Toute la famille Dupuis-Tardif s’était réunie à l’hôpital et chacun de ses membres a pu saluer l’enfant. «Nous avons eu la chance d’avoir l’unité de soins intensifs à nous seuls pendant tout ce temps.»

Certains croiront que les parents se sentent «soulagés, libérés» par le départ de leurs enfants lourdement handicapés, dont la condition était particulièrement accaparante. «Le départ de Samy aura plus d’impact sur Karine dont tout le quotidien était organisé autour de lui, de ses soins. Il lui faudra se reconstruire.»
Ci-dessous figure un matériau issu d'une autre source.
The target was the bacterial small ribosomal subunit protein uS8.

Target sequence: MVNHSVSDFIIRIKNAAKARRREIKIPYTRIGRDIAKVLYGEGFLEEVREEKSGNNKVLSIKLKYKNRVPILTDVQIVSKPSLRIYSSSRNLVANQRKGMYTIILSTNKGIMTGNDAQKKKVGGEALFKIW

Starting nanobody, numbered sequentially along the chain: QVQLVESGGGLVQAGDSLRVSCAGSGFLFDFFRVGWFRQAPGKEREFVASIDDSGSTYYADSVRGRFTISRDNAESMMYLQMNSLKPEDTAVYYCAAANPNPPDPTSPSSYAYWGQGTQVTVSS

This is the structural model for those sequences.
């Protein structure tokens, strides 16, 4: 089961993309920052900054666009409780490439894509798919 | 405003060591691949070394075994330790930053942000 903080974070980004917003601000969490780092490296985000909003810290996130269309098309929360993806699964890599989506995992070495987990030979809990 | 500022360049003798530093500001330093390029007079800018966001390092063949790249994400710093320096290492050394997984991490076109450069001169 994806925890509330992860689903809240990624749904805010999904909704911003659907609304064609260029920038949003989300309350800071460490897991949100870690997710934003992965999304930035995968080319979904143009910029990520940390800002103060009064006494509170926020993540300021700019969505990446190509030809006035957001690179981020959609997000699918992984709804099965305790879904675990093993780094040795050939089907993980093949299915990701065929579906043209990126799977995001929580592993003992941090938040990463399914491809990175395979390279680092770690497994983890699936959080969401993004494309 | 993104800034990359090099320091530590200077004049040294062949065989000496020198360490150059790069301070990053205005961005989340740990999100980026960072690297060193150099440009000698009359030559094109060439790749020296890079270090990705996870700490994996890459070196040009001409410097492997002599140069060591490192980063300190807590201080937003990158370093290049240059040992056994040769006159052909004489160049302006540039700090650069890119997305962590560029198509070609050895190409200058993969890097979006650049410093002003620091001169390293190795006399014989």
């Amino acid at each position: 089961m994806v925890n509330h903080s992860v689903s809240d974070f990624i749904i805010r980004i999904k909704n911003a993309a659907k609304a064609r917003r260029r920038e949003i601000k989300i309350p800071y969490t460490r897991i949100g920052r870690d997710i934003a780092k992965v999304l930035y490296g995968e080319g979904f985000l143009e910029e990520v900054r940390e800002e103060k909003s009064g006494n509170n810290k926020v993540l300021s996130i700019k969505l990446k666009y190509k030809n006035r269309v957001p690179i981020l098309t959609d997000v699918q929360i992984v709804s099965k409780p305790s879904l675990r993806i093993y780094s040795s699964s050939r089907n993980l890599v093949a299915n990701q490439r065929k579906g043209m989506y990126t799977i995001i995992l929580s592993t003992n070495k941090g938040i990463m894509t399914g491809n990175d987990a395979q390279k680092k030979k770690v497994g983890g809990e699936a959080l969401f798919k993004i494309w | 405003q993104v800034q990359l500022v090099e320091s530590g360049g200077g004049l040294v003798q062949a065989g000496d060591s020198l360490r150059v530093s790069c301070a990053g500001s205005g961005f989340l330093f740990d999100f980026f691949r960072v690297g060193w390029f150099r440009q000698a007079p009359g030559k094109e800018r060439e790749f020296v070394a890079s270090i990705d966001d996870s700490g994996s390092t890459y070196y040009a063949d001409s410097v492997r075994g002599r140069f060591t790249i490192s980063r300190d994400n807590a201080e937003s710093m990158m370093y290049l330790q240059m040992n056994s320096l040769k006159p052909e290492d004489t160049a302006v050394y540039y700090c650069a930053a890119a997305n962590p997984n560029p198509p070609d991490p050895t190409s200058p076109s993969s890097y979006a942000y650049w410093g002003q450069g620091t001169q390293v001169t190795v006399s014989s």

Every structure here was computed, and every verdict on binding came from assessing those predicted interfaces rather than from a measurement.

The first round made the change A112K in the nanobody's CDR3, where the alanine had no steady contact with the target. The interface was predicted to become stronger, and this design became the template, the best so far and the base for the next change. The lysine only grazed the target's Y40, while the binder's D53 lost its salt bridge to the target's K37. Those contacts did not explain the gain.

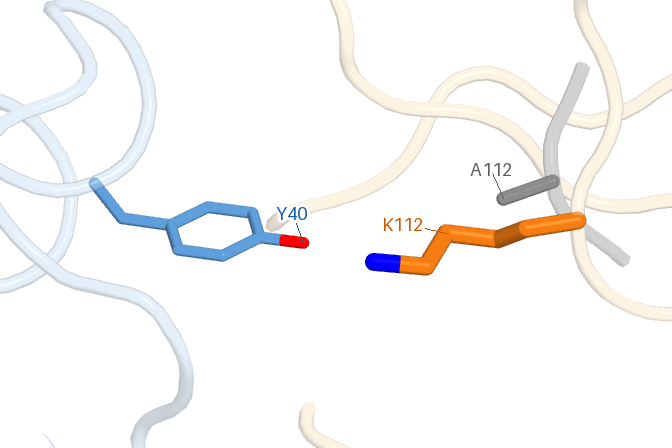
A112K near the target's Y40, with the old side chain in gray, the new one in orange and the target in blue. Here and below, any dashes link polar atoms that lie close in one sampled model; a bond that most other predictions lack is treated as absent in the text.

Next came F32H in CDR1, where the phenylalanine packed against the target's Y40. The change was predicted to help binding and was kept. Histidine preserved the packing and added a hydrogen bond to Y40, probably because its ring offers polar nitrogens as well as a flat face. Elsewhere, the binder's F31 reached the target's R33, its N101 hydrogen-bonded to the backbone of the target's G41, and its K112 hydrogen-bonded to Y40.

Des ambassadeurs, des magiciens

Jamais, Karine et Jérôme n’ont vu leurs enfants comme une «charge». «Ils nous ont fait connaître tant de monde. Ils avaient la mission de rassembler, de faire sortir le meilleur de nous-mêmes. Quand les gens se trouvaient autour d’Elliot et de Samy, personne n’avait le goût de dire de mauvaises choses. C’étaient des magiciens.»

Et parce que justement, les petits magiciens sont partis, Jérôme s’inquiète du sort de la Fondation des amis d’Elliot, créée il y a 13 ans.

Il avait ce souci lors de la disparition d’Elliot. Il l’a davantage aujourd’hui.

«Parce que ce ne sont pas ma blonde et moi qui touchons et rassemblons le monde, c’étaient eux, les ambassadeurs. Nous, ne faisions que pousser leur chaise! Le défi sera encore plus grand.»

Jérôme poursuit en disant que lui et Karine continueront de s’engager dans la Fondation… parce qu’il y a d’autres enfants malades.

Le couple a encore un autre deuil à vivre. La maison, adaptée pour les petits magiciens qui y sont passés, paraît bien «vide» aux yeux de Karine. Bien grande aussi. Les parents sont toujours en attente – après six ans – d’adopter à l’international.

Le temps, ils le savent, ne fait pas oublier, mais estompe la peine.

Lundi, ils retourneront au cimetière de Saint-Christophe-d’Arthabaska pour inhumer Samy à côté de son grand frère. Les funérailles auront lieu à l’église Saint-Christophe à 15 heures, le lundi 17 octobre. La famille recevra les condoléances les samedi et dimanche au Complexe funéraire Grégoire et Desrochers.